An Industrial-Style Home Filled With Vintage and Resurrected Finds
Secondhand buys mixed with huge artworks create a casual nest for a family of five
Nowadays, the industrial style is all the rage. Everyone seems to be leaving their concrete floors unwaxed and their furniture pieces unpolished. But what sets this bungalow, split-level home apart from the others is the abundance of art and vintage pieces nestled within its walls. Some people may call all these knickknacks "junk," but for this couple living in the house with their sons, these are treasured finds.
The lady of the house says, "We don't want a picture-perfect house. We want to create an atmosphere where people will feel right at home in our house, where they don't feel ilang." In this property, nothing looks formal or contrived, just the way the couple envisioned it.
Read the original article ("Bold Moves") in the February 2016 issue of Real Living Magazine. Download your digital copy of Real Living on the Real Living App. Log on to summitnewsstand.com.ph/real-living for more details.

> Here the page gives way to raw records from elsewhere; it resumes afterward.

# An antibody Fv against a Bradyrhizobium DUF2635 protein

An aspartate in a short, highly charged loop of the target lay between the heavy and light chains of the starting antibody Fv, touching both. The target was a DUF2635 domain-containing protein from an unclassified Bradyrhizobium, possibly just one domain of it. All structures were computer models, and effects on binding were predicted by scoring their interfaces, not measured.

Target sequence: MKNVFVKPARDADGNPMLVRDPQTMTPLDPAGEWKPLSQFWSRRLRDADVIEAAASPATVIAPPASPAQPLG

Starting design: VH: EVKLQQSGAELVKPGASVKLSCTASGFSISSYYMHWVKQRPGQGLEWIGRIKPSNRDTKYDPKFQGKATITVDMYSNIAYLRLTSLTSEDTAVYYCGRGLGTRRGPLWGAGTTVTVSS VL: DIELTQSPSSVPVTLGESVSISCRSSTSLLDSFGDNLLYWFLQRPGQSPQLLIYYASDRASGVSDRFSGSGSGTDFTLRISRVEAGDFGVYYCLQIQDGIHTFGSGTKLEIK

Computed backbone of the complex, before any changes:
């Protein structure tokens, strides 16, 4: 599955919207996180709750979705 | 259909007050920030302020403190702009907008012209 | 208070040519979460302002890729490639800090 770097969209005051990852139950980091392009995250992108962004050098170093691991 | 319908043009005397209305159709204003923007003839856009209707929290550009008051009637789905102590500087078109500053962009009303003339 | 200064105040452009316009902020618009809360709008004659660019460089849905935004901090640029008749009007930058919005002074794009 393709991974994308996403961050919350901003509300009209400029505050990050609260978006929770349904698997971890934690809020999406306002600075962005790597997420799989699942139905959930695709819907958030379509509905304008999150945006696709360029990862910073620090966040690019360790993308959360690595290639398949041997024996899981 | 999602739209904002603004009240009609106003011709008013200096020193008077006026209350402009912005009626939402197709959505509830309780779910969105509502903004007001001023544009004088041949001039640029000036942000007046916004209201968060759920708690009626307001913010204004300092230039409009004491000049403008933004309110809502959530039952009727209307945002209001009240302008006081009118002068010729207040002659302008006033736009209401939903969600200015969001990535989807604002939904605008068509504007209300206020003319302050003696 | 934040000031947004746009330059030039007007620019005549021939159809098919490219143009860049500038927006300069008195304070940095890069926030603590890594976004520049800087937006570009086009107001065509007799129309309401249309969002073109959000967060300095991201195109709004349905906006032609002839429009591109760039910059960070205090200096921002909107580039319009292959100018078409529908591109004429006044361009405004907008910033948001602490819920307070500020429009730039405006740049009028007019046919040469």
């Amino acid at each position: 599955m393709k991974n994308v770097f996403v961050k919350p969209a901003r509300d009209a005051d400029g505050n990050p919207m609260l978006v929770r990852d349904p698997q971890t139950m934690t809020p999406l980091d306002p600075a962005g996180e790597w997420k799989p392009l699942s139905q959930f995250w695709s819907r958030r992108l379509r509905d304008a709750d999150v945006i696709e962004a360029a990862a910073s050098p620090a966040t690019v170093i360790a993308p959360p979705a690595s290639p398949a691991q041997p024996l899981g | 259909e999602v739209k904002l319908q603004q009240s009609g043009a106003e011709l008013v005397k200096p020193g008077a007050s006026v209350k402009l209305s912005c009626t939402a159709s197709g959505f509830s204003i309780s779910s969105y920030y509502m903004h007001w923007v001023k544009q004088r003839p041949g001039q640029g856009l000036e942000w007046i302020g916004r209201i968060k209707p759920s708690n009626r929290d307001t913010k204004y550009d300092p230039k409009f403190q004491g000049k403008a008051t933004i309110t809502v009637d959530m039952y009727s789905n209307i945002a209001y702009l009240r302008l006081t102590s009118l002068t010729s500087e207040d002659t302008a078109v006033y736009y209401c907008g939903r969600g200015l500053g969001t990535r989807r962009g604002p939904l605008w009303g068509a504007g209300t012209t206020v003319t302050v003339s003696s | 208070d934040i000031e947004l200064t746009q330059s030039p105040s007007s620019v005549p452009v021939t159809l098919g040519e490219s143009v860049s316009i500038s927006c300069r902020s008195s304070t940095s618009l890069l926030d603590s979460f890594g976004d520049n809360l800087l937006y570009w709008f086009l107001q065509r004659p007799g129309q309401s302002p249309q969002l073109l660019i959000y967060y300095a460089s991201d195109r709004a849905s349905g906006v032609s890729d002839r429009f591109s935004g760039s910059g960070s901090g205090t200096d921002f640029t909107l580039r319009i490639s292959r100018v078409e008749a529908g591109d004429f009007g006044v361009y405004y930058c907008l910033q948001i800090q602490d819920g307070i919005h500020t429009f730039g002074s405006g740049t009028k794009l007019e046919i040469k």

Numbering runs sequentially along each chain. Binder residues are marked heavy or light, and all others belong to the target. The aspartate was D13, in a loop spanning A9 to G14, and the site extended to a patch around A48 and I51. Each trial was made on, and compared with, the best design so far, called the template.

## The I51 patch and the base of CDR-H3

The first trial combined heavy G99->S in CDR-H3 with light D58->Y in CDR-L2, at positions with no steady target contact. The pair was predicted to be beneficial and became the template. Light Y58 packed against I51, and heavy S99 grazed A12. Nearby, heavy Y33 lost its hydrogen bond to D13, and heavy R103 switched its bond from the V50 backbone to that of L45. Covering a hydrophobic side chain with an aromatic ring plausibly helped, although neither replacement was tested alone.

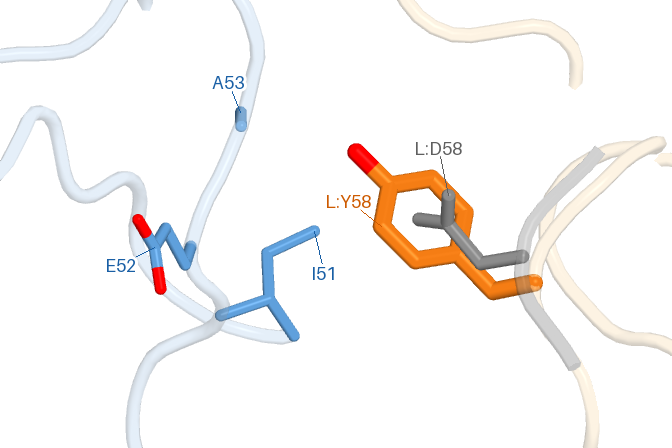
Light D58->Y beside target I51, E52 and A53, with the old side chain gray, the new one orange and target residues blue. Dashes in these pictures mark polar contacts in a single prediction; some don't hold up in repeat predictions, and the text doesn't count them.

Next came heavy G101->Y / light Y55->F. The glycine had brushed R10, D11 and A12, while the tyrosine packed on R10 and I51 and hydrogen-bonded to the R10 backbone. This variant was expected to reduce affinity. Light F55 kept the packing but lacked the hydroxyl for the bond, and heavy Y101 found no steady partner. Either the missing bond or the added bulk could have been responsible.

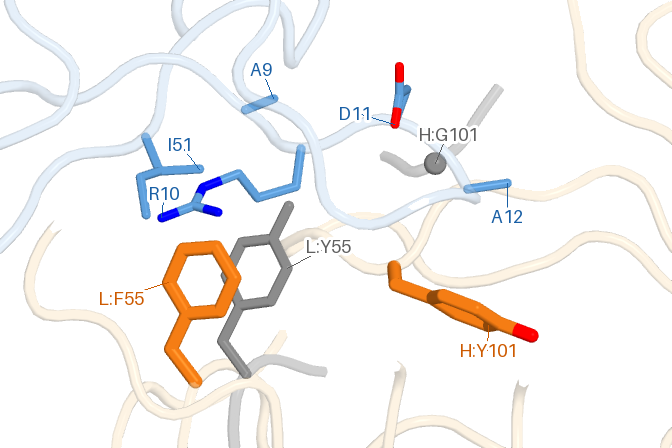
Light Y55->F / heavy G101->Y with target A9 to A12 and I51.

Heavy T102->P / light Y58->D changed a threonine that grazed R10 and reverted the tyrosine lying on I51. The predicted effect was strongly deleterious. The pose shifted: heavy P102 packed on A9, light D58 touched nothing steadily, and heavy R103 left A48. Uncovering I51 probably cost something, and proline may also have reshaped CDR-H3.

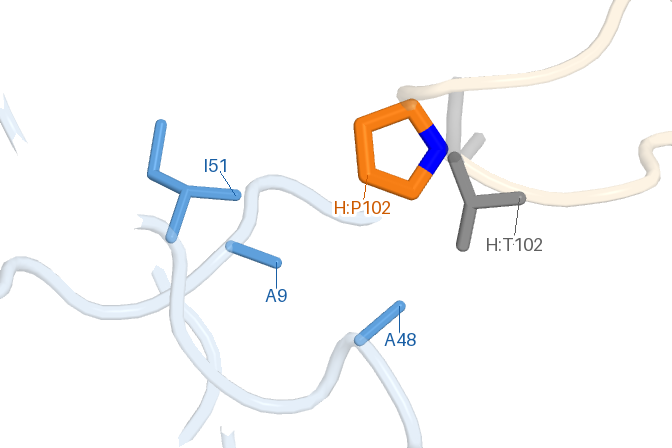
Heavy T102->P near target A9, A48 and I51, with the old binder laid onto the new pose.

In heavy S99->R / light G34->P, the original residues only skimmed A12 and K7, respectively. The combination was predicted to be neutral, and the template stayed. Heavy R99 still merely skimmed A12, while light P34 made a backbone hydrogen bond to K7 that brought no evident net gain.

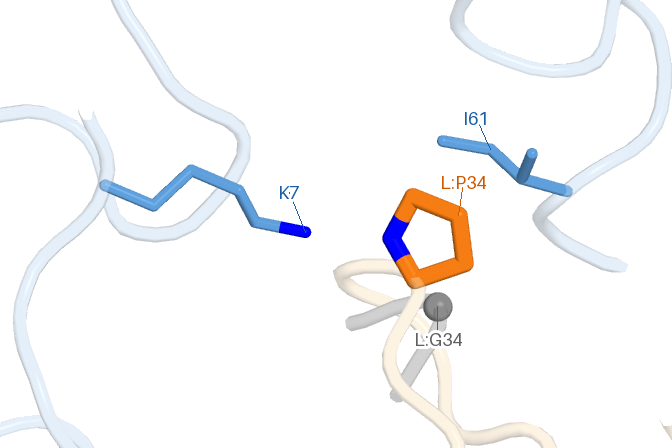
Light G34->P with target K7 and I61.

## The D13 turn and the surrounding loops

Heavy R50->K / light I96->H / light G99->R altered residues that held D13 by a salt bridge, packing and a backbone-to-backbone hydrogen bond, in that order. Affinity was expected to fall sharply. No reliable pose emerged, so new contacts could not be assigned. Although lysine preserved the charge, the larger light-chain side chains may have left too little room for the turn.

This door is actually an old Negros Navigation container van that the man of the house repurposed into a front door for the home. The original plan was to have a door made of narra, but he found it expensive.
Low sofas made from wood pallets make for a casual and inviting lounging area. Cushions upholstered in white soften the look and add to the bright and airy feel made possible by the abundance of natural light. A sunken seating area houses a foosball table, one of the many games that complete the family's game night.
This 12-seater dining table is made from salvaged yakal and is accompanied by chairs bought at a Japanese thrift shop in Manila. A wooden bench adds variety to the seating pieces in the area.
This area where the swings are is the favorite spot of the man of the house. "That's where our older sons sit and talk to each other in the morning," he says. The swings also add a playful vibe. "We want our boys to see our house as a big play area," he adds.
Who says artwork need to be hung? Two huge artworks casually lean against the wall at the hallway leading to the kitchen.
Open shelves house the family's plates, cups, and glasses—all neatly organized. A counter separates the kitchen from the dining area. The couple originally planned this countertop to be a breakfast nook, but the family ends up eating their meals at the 12-seater dining table.
Floor to ceiling glass walls and sliding doors let in lots of natural light, thus making the house maaliwalas. Get those black barstools at Mobler, 5977 Enrique St., Palanan, Makati City.
The wrought iron work decorating the door that leads to the garden allude to the house's vintage origins. Natural light keeps the area from looking dark and brooding even with the presence of concrete floors and wooden beams overhead.
This wall with bookshelves made from recycled wood adds to the raw and rough look that the house sports. Meanwhile, the couple got the barber's chair from a thrift shop. Find secondhand chairs at Evangelista area, Brgy. Bangkal, Makati City, or join Manila Furniture Buy and Sell on Facebook to see more secondhand finds.
The husband, who is a photographer, wanted to leave the walls plain white so he can use them for his photo shoots. This area form part of his studio, which is separated from the main house with sliding doors.
A small altar shows the couple's spirituality. The small set of drawers bought in the U.S. houses small knickknacks.
A native armchair that the lady of the house bought at a bazaar makes for cozy seating in this nook. Find a similar desk lamp at Dimensione, One Parkade, Bonifacio Global City, Taguig City.
The master bedroom's open layout makes the area look spacious and inviting. The lady of the house says that she and her husband along with their three sons end up sleeping in the master bedroom. It has an adjoining walk-in closet and bathroom. A framed artwork and a few knickknacks decorate the ledge at the head of the bed.
The couple's sons made the artwork on the black window shades. Bunk beds provide additional sleeping space, while the small tables and chairs make for an excellent spot for reading, drawing, or coloring books.
Metal-grid shelving bring the industrial vibe to the boys' bedroom. The lady of the house says that this room is witness to impromptu sleepovers when the boys' cousins come to visit. Two framed artworks stand against the white wall and add color to the room.
These lockers are actually the closets of the couple's sons. Find similar lockers at HMR, Pioneer St., Mandaluyong City.